According to our clients the following activities are the most challenging responsibilities for Product Owners. That's why we decided to post this article about prioritization.
In this article we will explain some of the techniques you can use for prioritization. Please keep in mind that you can flex and change any of these techniques according to your organisation’s dynamics. You may have to try and fail and improve your technique.
Effort – Value matrix
In this method, you need to use a big board and manage the collaboration of delivery teams and stakeholders at the same time. On the board, you will draw two axis graph; value impact on the vertical axis and complexity on the horizontal axis as below.
Then, you will start using post-it notes to place features in this graph. I suggest first asking the stakeholders together with the product owner to order the post-its vertically to define the value. Then ask the delivery team to order them horizontally to define the complexity. Especially for the value, there might be disputes. If the Product Owner can’t sort out these disputes, then you can use value mapping techniques which we will not cover in this article but you can easily find different examples on value mapping techniques online. After ordering the items vertically and horizontally, you will end up with a board like below;
After this step, the best practice is to divide it into 4, and prioritize starting from 1 to 4.
Depending on the priorities, sometimes it makes sense to draw a threshold of minimum value limit. This will make you focus more on big bets and less on small incremental changes. However, you should be very careful about this limit because some of these small effort changes can bring quick wins for your product. If you apply such a threshold, your board will look like below.
MoSCoW method
The MoSCoW method is a prioritization technique used in management, business analysis, project management, and software development to reach a common understanding with stakeholders on the importance they place on the delivery of each requirement; it is also known as MoSCoW prioritization or MoSCoW analysis. The term MoSCoW itself is an acronym derived from the first letter of each of four prioritization categories (Must have, Should have, Could have, and Would have). All requirements are important, but they are prioritized to deliver the greatest and most immediate business benefits early. Developers will initially try to deliver all the Must have, Should have and Could have requirements but the Should and Could requirements will be the first to be removed if the delivery timescale looks threatened. Would have requirements even not considered in the plan. Best practice is usually to remove items in that groups after a certain deadline. Otherwise, this category becomes a big list of things that you will never do.
The plain English meaning of the prioritization categories has value in getting customers to better understand the impact of setting a priority, compared to alternatives like High, Medium and Low.

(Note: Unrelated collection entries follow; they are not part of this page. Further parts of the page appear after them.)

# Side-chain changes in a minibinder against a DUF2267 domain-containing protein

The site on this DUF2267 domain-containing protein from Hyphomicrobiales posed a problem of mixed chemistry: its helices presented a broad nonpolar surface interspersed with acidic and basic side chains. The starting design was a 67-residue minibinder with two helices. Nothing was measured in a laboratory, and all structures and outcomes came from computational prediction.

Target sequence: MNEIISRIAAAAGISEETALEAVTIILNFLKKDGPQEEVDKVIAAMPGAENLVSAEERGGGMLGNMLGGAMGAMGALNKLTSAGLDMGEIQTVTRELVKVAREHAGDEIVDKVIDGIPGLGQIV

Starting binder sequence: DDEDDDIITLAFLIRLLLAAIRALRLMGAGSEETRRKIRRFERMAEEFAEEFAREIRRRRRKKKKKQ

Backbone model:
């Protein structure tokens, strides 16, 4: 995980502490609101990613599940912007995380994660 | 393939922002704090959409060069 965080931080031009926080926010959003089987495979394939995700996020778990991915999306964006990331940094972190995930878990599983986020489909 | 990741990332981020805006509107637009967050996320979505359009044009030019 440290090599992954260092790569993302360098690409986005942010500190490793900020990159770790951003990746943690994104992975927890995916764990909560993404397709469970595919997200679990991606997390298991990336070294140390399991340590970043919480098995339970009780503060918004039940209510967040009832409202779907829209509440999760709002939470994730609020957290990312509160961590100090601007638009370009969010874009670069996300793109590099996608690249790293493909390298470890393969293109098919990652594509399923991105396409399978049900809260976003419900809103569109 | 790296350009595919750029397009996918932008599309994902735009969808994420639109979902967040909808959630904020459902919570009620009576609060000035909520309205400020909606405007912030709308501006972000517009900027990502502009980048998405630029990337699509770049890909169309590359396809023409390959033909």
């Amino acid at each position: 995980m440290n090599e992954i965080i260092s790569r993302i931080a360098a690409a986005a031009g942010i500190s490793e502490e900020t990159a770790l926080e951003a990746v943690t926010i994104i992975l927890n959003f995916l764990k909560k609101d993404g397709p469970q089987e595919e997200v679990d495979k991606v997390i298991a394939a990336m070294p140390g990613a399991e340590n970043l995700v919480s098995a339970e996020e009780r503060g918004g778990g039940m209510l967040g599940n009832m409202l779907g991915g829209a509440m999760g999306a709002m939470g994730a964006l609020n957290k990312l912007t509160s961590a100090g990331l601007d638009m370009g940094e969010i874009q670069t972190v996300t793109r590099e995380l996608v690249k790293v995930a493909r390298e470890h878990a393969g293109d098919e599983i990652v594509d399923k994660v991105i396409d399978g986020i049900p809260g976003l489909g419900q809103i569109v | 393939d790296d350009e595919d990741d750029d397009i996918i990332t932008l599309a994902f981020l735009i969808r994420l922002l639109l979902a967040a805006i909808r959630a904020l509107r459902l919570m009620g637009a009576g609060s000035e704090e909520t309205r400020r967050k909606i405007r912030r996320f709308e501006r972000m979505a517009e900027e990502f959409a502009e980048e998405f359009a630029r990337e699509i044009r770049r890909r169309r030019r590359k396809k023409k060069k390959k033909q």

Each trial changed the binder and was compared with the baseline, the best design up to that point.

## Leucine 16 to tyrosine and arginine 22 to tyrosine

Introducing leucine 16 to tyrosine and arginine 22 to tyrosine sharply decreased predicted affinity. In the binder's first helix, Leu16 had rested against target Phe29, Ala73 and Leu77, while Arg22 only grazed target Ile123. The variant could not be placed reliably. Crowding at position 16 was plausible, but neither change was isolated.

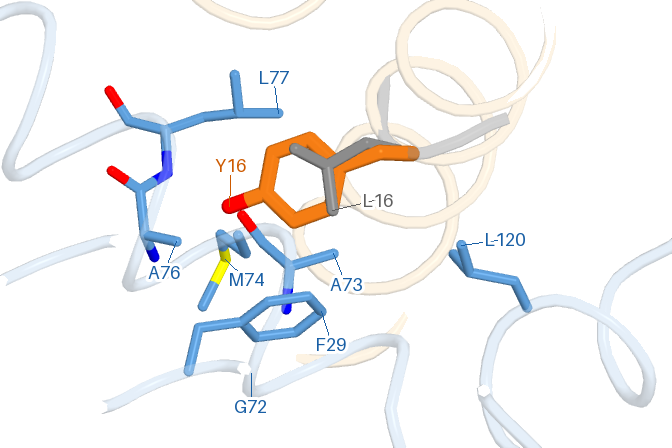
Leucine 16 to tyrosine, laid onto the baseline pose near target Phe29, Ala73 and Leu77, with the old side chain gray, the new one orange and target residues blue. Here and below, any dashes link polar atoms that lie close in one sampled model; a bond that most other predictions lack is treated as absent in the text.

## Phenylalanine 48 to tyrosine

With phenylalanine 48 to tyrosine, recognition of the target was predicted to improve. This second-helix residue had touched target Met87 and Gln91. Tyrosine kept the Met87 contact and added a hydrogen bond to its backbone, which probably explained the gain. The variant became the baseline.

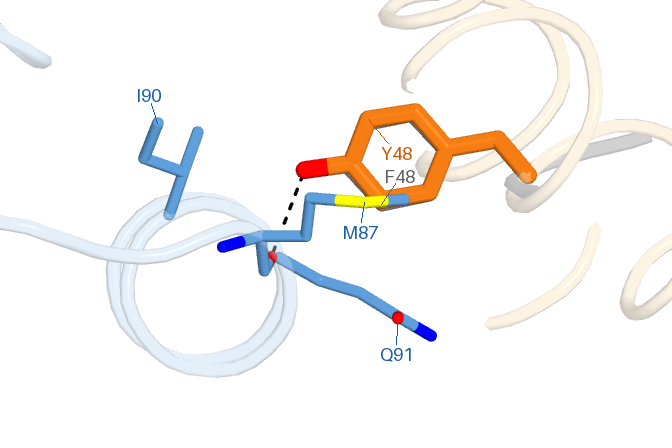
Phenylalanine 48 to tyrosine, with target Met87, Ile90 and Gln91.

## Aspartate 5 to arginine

The categories are typically understood as;
Must have
Requirements labeled as Must have are critical to the current delivery timebox in order for it to be a success. If even one Must have requirement is not included, the project delivery should be considered a failure (note: requirements can be downgraded from Must have, by agreement with all relevant stakeholders; for example, when new requirements are deemed more important). MUST can also be considered an acronym for the Minimum Usable Subset.
Should have
Requirements labelled as Should have are important but not necessary for delivery in the current delivery timebox. While Should have requirements can be as important as Must have, they are often not as time-critical or there may be another way to satisfy the requirement, so that it can be held back until a future delivery timebox.
Could have
Requirements labelled as Could have are desirable but not necessary, and could improve user experience or customer satisfaction for little development cost. These will typically be included if time and resources permit.
Would have (or wish to have)
Requirements labelled as would have, have been agreed by stakeholders as the least-critical, lowest-payback items, or not appropriate at that time. As a result, Would have requirements are not planned into the schedule for the next delivery timebox. Would have requirements are either dropped or reconsidered for inclusion in a later timebox.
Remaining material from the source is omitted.